The NCAA Division I Cabinet unanimously approved an “age-based eligibility model” or "five-for-five rule" on Tuesday that would give athletes five years of competition instead of the traditional four, while eliminating redshirts and most eligibility waivers.

The change is expected to apply to athletes with remaining eligibility after the 2025-26 academic year. Athletes whose fourth season concluded in spring 2026 would not be eligible under the new structure, according to earlier cabinet guidance.

The intent of the rule is to curb the growing trend of college athletes competing into their mid-20s by stacking waivers and extended eligibility seasons. Under the new model, an athlete’s eligibility clock would begin in the academic year after they turn 19 or graduate high school, whichever comes first.

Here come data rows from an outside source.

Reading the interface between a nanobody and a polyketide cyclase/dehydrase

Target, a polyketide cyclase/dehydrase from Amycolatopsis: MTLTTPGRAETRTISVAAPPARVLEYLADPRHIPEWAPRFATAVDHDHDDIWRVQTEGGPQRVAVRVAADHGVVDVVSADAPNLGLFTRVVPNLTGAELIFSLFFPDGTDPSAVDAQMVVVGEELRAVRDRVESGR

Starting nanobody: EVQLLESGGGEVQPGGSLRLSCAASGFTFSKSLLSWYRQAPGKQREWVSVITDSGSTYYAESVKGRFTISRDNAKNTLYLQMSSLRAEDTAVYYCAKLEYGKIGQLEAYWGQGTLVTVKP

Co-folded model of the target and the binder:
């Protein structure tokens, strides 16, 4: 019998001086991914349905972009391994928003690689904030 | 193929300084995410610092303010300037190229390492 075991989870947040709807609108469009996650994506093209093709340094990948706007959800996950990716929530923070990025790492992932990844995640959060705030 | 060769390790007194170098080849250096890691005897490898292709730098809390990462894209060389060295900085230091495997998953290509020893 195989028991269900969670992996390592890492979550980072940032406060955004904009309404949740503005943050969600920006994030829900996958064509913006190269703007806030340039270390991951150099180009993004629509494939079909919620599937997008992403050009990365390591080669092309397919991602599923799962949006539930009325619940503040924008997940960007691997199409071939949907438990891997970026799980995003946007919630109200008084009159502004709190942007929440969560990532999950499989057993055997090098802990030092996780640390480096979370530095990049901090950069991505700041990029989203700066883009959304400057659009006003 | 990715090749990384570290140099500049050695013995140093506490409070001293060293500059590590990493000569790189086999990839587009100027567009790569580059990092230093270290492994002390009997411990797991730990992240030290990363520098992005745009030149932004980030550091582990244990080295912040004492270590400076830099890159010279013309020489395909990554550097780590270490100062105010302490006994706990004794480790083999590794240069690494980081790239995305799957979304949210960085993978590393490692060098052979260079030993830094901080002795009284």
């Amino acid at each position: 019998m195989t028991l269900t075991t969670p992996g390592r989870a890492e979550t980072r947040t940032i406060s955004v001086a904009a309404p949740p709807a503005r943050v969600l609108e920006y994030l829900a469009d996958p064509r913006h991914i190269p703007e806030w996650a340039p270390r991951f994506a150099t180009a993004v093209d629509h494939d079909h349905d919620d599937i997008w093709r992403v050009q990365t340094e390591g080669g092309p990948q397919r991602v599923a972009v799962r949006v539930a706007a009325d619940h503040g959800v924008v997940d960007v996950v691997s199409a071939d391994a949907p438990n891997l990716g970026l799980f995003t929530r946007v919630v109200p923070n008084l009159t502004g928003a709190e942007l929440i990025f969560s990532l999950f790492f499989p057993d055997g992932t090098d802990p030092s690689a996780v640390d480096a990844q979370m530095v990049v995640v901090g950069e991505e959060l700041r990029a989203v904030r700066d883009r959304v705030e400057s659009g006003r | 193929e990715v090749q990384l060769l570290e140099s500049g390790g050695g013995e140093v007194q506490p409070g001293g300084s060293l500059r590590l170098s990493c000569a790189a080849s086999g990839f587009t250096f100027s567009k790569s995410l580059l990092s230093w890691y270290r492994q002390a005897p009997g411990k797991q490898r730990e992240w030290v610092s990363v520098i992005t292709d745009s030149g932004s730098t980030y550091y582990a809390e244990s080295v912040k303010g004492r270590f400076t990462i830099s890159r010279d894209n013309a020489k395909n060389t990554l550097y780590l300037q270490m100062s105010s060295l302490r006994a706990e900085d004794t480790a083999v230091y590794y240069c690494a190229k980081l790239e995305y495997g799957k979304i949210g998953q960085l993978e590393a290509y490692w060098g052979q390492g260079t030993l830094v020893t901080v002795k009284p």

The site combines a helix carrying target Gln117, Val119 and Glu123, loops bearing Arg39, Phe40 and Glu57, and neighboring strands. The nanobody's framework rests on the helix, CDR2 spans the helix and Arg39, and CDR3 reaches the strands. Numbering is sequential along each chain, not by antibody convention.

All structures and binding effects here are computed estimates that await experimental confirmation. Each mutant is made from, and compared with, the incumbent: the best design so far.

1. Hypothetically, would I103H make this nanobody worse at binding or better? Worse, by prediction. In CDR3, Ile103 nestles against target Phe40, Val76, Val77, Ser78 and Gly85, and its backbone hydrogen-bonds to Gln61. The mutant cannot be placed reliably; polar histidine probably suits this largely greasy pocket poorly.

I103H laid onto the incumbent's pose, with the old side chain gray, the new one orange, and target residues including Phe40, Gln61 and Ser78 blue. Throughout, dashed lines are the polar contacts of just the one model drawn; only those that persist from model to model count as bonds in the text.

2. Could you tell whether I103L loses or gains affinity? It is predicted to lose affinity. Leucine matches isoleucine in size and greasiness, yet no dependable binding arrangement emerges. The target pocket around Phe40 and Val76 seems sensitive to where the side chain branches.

It marks a major shift away from the long-standing structure that allowed five years to complete four seasons of competition, typically with a redshirt year built in. That framework has been increasingly stretched by rule changes that allow partial-season redshirting, expanded injury waivers and COVID-era eligibility relief granted to all athletes in 2020. Legal challenges have also influenced the system, including a blanket waiver for junior college transfers following former Vanderbilt quarterback Diego Pavia’s 2024 lawsuit.

While further legal pushback is possible, the NCAA has largely been successful in defending its eligibility rules in court.

The Division I Cabinet’s decision is not final until its meeting concludes Wednesday, but approval would mark a major reset of college sports’ eligibility system and end the era of ever-expanding waivers and five-plus-year careers.